A team of astronomers tried to search for supernova remnants among the X-ray sources detected by the eROSITA instrument while conducting the observations that led to the X-ray sky map, and the results suggest that the problems are in the instruments used to search for supernova remnants.
The eROSITA instrument is about 25 times more sensitive than its predecessor ROSAT and made it possible to detect an X-ray source compatible with a supernova remnant. The area of that source is very large, about 4.4 degrees or 90 times the area occupied by the Moon in the sky making it the largest supernova remnant discovered in X-rays. Werner Becker of the Max Planck Institute for Extraterrestrial Physics, the article’s first author, explained that he and his colleagues were surprised that this supernova remnant appeared right away. The rest was nicknamed Hoinga after the medieval name of his hometown, Bad Hönningen on the Rhine.
Another surprise came from the fact that Hoinga is far from the galactic plane. Most of the supernova remnants have been discovered in the area of the galactic disk because there’s a greater star-forming activity that favors the birth of massive stars and the consequent supernova explosion. Perhaps there are areas of the Milky Way that should be examined more carefully to find other supernova remnants.
After the discovery of the X-ray source in the map created thanks to the observations of eROSITA, the researchers looked for confirmations. Hoinga also appears in the archive data of the observations conducted with ROSAT but the emissions are so dim and in an unusual position that no one had noticed them. In addition to X-rays, supernova remnants also emit radio waves, and the ones from Hoinga were found at frequencies typical of supernova remnants in the archive of the CHIPASS (Continuum HI Parkes All-Sky Survey) investigation conducted with the Parkes radio telescope.
The top image (Courtesy eROSITA/MPE (X-ray), CHIPASS / SPASS/N. Hurley-Walker, ICRAR-Curtin (Radio)) shows Hoinga in a composition of X-ray and radio wave emissions. The bottom image (Courtesy SRG/eROSITA) shows the portion of the sky in the Hoinga area seen by eROSITA.

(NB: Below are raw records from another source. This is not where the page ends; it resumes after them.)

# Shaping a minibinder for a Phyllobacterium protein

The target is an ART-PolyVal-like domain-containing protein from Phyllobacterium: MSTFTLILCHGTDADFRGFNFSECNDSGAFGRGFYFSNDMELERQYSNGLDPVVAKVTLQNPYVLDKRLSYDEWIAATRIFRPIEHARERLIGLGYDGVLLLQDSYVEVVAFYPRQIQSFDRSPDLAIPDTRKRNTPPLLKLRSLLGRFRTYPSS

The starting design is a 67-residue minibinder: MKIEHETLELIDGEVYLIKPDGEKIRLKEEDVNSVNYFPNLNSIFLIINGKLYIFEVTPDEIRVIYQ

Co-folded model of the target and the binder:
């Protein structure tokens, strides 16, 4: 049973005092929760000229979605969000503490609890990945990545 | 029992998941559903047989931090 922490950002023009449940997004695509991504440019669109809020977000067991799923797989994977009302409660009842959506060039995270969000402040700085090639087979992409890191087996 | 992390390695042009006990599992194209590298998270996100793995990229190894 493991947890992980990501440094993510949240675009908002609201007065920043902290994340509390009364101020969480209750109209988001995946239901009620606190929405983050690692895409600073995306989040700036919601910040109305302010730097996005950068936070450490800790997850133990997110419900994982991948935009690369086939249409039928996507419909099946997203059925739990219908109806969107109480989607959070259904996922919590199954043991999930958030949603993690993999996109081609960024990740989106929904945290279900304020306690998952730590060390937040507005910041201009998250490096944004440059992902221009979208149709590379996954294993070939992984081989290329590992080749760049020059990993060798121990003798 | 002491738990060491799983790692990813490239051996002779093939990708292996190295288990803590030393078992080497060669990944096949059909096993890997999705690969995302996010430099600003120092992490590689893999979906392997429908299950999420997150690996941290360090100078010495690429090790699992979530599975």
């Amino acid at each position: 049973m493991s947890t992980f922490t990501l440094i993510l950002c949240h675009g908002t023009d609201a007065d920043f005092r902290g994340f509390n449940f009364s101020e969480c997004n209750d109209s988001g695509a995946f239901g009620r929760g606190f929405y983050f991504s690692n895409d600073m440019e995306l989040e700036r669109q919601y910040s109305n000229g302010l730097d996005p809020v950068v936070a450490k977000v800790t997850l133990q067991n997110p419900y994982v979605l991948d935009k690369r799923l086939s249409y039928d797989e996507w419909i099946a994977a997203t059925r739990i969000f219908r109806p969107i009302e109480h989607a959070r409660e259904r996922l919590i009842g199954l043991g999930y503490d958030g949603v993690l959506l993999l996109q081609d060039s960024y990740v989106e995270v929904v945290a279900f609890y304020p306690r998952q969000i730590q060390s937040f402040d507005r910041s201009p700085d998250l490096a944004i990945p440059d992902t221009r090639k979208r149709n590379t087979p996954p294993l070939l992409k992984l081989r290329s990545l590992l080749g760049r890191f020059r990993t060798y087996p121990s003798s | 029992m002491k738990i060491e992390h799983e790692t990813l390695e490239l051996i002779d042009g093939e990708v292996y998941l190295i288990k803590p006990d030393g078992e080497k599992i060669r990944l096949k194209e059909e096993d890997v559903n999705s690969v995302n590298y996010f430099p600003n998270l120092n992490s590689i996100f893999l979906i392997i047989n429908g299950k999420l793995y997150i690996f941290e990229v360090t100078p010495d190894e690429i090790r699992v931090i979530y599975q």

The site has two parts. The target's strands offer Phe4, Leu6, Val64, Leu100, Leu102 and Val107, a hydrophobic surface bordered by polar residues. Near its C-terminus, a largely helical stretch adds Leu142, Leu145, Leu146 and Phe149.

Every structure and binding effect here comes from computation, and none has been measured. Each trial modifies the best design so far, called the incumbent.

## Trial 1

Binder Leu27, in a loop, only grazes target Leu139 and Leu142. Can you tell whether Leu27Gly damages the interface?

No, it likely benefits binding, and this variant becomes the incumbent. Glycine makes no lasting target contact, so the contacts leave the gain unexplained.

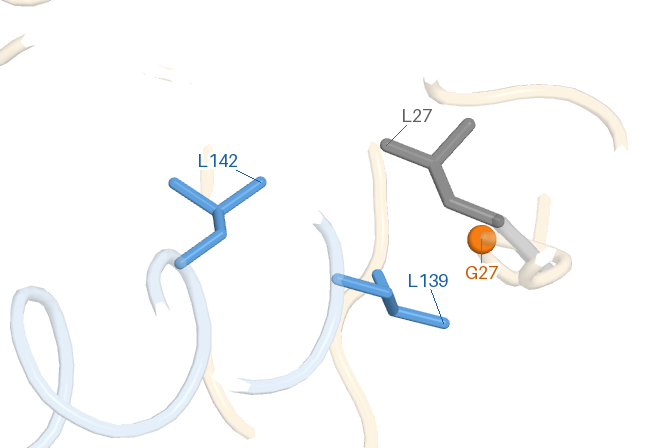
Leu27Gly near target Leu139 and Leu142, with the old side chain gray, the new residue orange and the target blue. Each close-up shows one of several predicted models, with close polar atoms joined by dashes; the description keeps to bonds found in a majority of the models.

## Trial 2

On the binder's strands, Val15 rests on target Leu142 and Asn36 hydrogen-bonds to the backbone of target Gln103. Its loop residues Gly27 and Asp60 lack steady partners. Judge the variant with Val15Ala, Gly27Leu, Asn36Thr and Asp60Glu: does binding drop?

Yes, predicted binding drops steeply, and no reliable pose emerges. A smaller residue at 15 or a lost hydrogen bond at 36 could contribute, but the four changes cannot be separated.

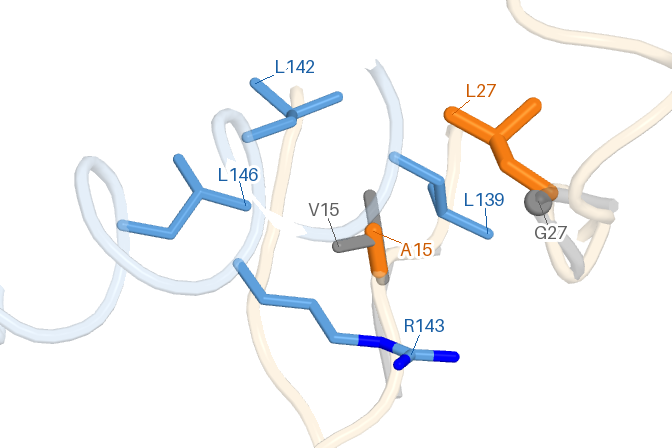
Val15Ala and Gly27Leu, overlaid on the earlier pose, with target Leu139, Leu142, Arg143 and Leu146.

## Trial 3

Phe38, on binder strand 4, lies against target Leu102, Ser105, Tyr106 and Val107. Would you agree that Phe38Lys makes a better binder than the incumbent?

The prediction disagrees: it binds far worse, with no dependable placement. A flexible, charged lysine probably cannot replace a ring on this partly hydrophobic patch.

Hoinga was discovered thanks to a very advanced instrument such as eROSITA, which has already proven its usefulness several times in various types of astronomical research. In this case, it showed that there are supernova remnants that are difficult to detect, and this suggests that there may be many others that have dim emissions, are in unlikely areas, or are close to much brighter sources. Supernovae generate elements that are projected into interstellar space and can help form new generations of planets. This means that to understand the formation of planets, which composition is crucial for their evolution, they need to study supernovae as well.